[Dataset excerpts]
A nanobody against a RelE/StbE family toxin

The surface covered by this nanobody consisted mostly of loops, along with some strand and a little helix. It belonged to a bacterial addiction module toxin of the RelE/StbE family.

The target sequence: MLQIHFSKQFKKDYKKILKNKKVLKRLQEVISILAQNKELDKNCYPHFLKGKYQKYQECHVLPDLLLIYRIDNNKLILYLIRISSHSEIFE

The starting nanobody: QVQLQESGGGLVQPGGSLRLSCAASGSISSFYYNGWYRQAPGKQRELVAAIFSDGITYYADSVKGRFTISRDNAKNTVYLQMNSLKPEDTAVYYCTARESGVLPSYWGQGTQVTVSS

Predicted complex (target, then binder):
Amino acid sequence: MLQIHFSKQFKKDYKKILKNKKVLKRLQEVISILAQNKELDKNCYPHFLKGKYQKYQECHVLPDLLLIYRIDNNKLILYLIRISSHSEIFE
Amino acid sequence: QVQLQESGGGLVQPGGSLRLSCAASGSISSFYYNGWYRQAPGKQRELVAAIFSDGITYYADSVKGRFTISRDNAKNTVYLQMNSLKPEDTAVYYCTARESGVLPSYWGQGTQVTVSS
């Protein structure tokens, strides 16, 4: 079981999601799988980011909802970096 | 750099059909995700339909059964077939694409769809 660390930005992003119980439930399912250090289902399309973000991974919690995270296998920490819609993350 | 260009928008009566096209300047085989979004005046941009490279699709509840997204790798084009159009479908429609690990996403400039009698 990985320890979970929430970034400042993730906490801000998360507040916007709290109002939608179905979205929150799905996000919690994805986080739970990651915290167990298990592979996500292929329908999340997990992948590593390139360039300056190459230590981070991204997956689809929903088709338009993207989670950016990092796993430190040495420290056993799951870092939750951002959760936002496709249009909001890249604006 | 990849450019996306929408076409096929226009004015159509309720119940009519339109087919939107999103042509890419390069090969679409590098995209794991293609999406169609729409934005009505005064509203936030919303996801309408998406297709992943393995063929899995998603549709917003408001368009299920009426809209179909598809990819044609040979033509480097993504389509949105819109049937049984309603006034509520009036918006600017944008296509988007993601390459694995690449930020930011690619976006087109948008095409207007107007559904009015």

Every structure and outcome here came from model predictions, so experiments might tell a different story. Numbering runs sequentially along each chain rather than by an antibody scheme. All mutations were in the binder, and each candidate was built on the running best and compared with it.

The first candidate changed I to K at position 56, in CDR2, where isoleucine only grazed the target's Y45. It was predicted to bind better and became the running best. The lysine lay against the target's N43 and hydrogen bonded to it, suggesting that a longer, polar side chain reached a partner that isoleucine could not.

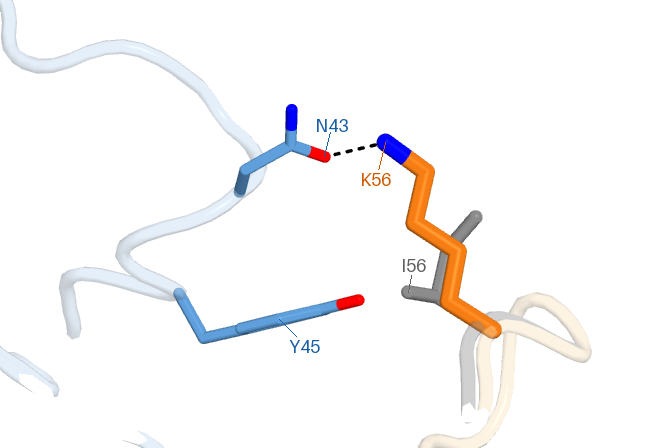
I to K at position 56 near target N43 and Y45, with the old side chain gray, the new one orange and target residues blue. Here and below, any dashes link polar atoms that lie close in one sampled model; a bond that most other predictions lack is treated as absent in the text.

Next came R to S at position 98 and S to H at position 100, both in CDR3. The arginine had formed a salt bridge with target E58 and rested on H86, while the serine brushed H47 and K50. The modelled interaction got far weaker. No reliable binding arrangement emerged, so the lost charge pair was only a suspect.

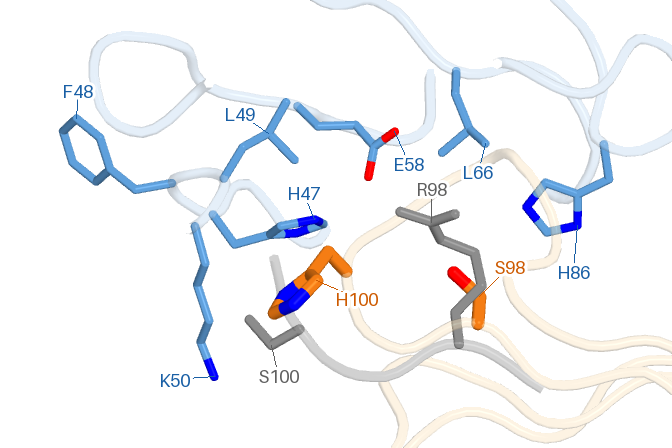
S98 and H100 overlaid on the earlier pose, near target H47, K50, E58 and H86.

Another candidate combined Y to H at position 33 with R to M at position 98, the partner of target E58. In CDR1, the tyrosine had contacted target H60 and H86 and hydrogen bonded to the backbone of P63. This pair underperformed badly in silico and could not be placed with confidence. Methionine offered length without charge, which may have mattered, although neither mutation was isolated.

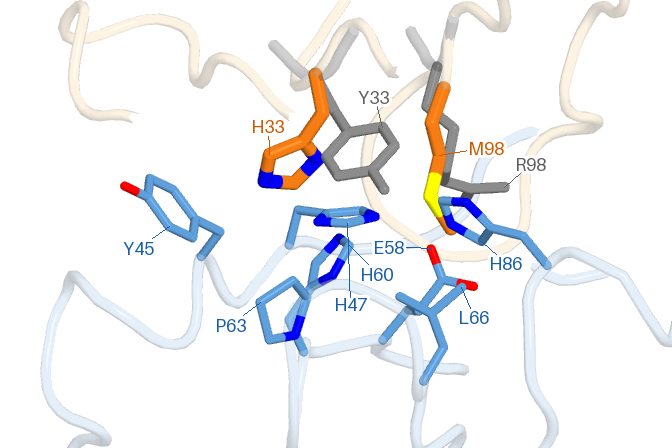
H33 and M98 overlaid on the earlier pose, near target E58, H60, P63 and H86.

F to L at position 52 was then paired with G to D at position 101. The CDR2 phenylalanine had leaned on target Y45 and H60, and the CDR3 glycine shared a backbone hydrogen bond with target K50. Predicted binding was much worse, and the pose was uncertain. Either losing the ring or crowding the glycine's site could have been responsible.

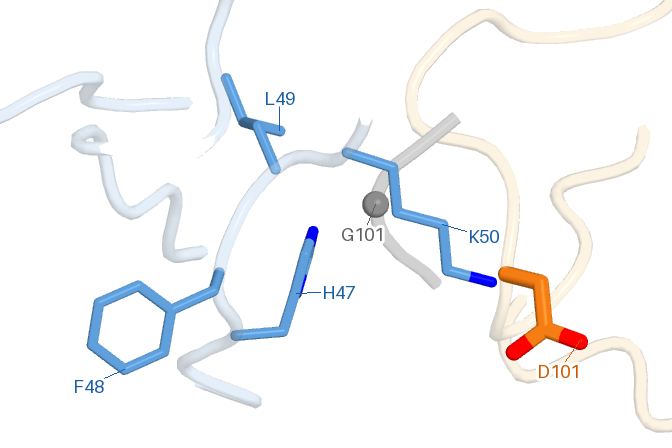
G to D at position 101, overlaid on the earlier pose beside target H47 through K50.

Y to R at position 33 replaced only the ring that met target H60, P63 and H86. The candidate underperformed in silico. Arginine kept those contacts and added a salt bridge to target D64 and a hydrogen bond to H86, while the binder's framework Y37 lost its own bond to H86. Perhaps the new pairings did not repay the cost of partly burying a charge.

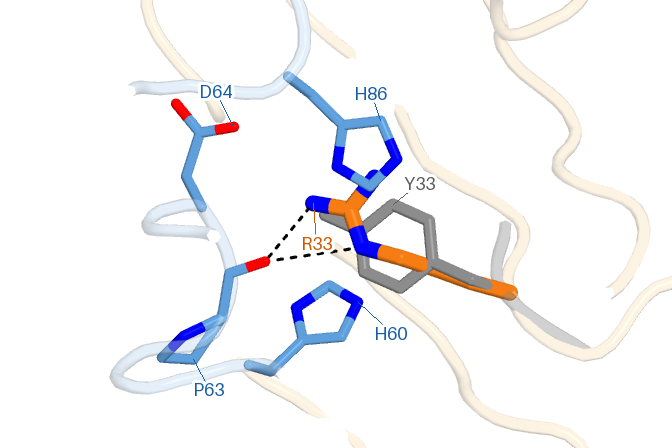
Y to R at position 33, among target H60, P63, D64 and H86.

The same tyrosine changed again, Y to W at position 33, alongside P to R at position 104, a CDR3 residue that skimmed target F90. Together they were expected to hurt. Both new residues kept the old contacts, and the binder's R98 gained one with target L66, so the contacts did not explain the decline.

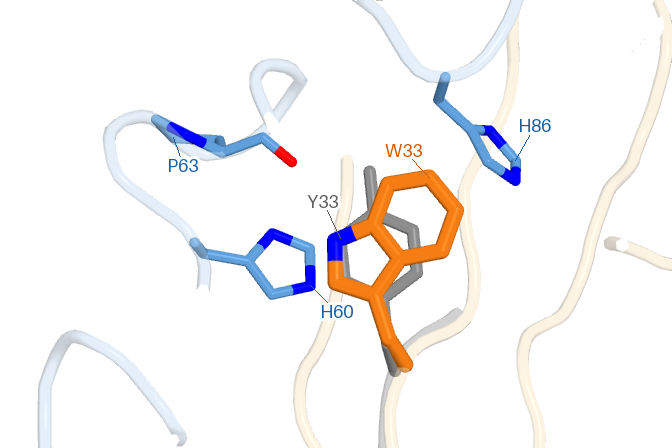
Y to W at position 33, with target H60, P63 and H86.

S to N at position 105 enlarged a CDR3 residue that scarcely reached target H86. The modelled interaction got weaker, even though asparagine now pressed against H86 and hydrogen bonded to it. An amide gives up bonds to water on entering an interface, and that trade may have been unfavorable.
==
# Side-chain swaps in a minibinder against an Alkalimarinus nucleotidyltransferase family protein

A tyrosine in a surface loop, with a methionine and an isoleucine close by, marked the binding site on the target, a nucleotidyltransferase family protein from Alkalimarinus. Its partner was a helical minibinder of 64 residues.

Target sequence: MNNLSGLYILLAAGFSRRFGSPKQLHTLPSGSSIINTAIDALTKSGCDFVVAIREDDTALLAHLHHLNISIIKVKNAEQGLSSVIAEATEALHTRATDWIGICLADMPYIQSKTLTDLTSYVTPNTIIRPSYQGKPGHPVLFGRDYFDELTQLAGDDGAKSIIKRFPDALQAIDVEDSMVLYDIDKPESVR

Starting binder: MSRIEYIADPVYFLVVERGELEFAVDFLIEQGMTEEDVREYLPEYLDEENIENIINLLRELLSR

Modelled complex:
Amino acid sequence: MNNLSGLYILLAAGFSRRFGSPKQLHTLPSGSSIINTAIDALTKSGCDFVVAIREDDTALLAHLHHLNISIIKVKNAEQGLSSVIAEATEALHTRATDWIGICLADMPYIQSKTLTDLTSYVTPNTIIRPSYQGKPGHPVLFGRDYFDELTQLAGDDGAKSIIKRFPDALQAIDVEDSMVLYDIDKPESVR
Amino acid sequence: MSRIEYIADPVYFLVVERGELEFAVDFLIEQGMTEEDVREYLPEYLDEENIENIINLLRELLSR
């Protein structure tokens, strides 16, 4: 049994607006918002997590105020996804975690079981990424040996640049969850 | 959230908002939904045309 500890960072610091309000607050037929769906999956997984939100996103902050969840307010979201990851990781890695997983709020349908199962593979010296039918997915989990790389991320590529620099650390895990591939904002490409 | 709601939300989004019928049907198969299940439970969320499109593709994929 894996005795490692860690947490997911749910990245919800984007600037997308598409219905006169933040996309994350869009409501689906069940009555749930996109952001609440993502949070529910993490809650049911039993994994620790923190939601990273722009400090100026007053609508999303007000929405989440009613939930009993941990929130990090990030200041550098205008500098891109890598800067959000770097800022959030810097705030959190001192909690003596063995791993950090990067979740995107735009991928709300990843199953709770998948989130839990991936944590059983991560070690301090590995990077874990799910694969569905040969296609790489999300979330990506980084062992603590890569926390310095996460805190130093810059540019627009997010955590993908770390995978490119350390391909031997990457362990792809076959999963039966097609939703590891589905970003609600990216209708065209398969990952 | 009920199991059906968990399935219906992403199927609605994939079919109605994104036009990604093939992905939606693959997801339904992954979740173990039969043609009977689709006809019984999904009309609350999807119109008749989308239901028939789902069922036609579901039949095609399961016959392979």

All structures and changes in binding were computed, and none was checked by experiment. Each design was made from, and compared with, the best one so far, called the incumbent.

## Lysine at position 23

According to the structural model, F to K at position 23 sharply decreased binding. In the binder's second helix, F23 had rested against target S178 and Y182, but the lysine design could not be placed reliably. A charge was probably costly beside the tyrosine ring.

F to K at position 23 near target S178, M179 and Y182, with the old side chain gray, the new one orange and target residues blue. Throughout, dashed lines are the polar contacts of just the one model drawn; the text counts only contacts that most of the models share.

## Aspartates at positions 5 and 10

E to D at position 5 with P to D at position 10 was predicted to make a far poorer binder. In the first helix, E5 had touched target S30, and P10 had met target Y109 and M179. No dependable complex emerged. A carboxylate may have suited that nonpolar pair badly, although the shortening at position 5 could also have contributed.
...
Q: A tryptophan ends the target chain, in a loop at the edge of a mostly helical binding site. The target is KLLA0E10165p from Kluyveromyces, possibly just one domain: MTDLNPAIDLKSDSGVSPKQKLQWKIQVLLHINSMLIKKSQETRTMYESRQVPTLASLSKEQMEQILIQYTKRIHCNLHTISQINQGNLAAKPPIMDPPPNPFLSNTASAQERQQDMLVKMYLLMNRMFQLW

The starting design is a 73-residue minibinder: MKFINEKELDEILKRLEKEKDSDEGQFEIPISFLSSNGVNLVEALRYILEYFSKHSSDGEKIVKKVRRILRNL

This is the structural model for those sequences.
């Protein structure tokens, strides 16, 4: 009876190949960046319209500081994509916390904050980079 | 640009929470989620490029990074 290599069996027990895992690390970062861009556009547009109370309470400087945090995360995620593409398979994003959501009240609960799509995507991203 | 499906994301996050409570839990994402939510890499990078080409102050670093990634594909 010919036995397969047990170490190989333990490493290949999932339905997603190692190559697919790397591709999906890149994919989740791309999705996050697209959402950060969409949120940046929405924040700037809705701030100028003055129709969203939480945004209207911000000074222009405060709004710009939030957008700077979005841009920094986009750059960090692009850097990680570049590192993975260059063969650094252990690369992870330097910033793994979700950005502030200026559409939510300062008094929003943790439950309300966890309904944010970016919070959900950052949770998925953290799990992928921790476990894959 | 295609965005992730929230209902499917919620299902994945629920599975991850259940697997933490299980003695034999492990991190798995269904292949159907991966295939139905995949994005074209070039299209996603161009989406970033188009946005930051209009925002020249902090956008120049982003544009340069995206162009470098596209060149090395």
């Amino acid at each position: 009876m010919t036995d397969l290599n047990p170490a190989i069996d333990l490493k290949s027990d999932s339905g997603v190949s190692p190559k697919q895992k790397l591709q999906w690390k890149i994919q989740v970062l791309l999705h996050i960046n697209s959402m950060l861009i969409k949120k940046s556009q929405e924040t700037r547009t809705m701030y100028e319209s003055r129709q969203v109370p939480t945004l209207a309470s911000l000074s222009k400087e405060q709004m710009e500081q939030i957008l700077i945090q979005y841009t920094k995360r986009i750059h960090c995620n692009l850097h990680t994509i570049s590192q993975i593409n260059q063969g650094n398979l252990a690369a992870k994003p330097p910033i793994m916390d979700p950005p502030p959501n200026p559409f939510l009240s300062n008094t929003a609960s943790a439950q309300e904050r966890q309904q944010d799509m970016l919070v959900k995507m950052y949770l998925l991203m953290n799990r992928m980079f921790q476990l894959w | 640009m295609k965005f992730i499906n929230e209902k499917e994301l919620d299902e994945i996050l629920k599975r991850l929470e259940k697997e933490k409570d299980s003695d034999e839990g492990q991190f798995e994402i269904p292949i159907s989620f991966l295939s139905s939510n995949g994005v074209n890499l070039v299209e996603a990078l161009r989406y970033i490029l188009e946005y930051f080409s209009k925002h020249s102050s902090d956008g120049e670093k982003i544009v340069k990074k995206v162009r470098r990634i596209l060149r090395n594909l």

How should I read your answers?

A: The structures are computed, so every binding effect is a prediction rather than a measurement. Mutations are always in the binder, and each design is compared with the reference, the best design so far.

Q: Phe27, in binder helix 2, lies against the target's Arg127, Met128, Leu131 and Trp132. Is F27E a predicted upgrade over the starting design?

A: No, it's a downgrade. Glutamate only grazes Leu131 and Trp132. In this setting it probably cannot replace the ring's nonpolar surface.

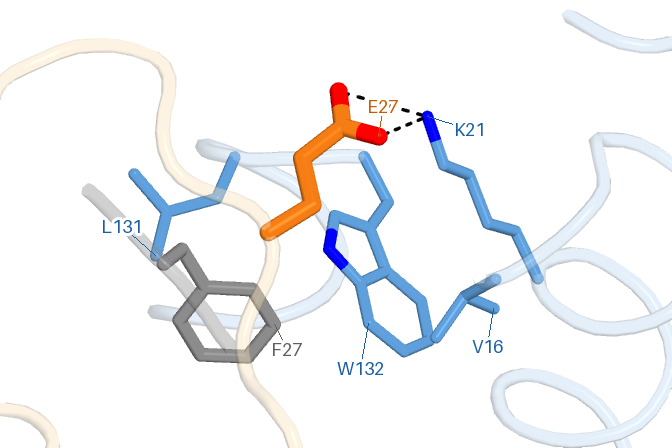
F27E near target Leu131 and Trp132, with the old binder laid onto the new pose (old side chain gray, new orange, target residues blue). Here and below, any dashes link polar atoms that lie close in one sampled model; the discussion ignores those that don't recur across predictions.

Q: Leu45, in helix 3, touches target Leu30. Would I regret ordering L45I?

__WHAT TO WORK ON__.
In the entries above, find the line with "G to D at position 101, overlaid" and the line with "Y to R at position 33, among". Return exactly those lines and all the ones between them, pictures excluded.

__TASK RESULT__.
G to D at position 101, overlaid on the earlier pose beside target H47 through K50.

Y to R at position 33 replaced only the ring that met target H60, P63 and H86. The candidate underperformed in silico. Arginine kept those contacts and added a salt bridge to target D64 and a hydrogen bond to H86, while the binder's framework Y37 lost its own bond to H86. Perhaps the new pairings did not repay the cost of partly burying a charge.

Y to R at position 33, among target H60, P63, D64 and H86.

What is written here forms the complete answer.